With no preconceptions as to what such a theory might look like, or even if there might be such a theory, in 2003 I began writing a series of notes as ideas came. The square root of momentum Q appeared and by December a 6 page booklet ‘The Chess Board Universe’, the predecessor to this text, was born. I have continued working on the theory since, the final addition being the geometry of Omega and the 4-D hyper-sphere.

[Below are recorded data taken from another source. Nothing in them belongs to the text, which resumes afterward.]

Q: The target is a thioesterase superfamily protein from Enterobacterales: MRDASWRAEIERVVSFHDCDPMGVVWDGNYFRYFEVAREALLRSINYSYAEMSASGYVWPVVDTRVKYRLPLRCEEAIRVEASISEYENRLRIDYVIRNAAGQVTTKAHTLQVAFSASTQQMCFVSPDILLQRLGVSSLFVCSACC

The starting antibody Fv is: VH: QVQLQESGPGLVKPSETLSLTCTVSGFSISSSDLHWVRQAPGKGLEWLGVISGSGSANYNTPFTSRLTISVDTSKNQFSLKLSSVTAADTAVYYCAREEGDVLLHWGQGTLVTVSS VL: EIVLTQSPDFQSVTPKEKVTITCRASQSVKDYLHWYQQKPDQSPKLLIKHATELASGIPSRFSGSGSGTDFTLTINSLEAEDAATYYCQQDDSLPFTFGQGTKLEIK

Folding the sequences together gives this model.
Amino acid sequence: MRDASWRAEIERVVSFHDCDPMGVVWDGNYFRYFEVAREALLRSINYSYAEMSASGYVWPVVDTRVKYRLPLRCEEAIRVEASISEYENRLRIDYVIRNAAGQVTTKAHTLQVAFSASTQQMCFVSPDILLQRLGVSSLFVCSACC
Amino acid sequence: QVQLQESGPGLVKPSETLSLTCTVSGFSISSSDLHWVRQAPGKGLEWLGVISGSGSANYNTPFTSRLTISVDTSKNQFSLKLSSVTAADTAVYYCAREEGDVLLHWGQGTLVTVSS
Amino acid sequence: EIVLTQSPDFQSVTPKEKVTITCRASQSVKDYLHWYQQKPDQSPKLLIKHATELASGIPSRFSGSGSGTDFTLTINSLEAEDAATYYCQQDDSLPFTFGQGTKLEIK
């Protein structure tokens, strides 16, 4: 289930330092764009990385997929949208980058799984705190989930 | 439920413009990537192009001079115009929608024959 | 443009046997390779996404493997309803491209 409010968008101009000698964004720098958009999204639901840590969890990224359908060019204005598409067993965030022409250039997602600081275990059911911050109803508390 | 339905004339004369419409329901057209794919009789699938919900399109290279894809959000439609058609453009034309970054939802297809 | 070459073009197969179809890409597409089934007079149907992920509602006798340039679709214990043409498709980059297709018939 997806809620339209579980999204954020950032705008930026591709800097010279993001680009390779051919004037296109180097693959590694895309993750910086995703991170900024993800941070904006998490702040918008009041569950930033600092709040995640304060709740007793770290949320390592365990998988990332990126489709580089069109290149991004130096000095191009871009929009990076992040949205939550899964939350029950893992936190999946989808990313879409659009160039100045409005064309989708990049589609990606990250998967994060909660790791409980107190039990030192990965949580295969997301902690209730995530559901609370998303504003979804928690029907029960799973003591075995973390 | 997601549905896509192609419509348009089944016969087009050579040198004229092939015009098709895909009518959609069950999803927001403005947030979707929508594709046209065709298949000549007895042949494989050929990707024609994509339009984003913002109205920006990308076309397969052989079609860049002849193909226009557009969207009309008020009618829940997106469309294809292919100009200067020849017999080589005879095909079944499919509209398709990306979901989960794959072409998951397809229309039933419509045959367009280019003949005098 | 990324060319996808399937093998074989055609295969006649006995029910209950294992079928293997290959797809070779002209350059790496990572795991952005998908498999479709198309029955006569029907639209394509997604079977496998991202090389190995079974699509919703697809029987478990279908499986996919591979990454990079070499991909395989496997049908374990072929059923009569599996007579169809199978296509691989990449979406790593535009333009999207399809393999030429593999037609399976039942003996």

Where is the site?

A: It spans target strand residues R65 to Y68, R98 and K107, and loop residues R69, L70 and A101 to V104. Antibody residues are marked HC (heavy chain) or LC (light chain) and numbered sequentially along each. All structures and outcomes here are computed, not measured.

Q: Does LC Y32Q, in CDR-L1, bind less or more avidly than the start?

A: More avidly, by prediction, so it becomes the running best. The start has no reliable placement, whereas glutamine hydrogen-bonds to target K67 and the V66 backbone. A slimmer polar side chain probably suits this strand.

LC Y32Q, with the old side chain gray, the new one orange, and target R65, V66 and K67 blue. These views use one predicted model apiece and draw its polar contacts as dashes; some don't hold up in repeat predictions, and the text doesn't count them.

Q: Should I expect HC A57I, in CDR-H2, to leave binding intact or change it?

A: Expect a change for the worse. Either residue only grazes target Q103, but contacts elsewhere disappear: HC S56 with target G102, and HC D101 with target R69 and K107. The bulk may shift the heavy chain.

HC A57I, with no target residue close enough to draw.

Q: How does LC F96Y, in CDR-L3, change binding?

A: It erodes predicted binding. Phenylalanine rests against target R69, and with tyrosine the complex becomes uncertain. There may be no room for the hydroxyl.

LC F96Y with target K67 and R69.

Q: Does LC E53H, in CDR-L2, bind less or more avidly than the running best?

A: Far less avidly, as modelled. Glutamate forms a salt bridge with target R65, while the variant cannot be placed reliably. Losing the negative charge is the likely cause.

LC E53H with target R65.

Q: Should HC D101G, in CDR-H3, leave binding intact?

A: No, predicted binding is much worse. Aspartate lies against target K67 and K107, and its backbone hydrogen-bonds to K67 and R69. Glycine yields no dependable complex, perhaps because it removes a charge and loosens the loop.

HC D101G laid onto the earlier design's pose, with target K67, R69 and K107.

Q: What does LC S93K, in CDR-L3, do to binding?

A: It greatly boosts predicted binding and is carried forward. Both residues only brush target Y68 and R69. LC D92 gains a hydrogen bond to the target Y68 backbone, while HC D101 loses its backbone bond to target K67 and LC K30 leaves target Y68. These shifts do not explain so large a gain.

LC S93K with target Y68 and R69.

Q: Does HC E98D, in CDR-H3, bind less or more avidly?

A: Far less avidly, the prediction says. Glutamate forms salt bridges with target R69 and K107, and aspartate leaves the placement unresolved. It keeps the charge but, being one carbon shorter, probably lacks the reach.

This theory, via the text, grew by a natural selection of ideas, over the years those chapters that reinforced each other grew together; those chapters that remained alone were eventually deleted. Curiously this approach parallels the theory itself (see Cosmological Natural Selection), and as such it may be that when the theory is complete, it will provide the solution to the original premise. Part I is an attempt to build the framework of a philosophy around what is essentially a set of mathematical principles. My interpretation of this set of principles, which forms much of this book, is of course debatable and should not detract from the principles themselves, i.e.: the mathematics.

I began this book whilst working in Minsk, Belarus and since leaving there I have typed my way across the planet… from Japan to Morocco, Finland to Oman and a multitude of locations in between. Each part of the book has its own geography and timezone, consequently it is somewhat disjointed, my apologies if hard to follow, I am working on this.

In regards to the philosophy, I recommend the film 'Being There' starring Peter Sellers, probably one of Seller’s best films (trailer below), I won’t reveal the plot, and also I recommend a Russian animation entitled the Hedgehog in the Fog.


This book, and the mathematical model behind it, is the result of a personal experiment spread over many years to determine whether in a modern world it could be possible to let the hand of fate guide our actions and what might be the result. We cannot know whether a single event was destiny (the intelligent universe) or simply chance (the random universe), and so the project was to collect 10 or more years of such events to study, thus I could surmise which explanation, chance or destiny, can best explain those series of events; are they random or are they somehow linked - and so could I then trace an intelligent pattern that connects the dots over that period. This experiment, whose premise presumes an intelligent universe, finally led to the mathematical model that is described in this text. Arguably, if the model is correct, then we were encoded into the big-bang itself.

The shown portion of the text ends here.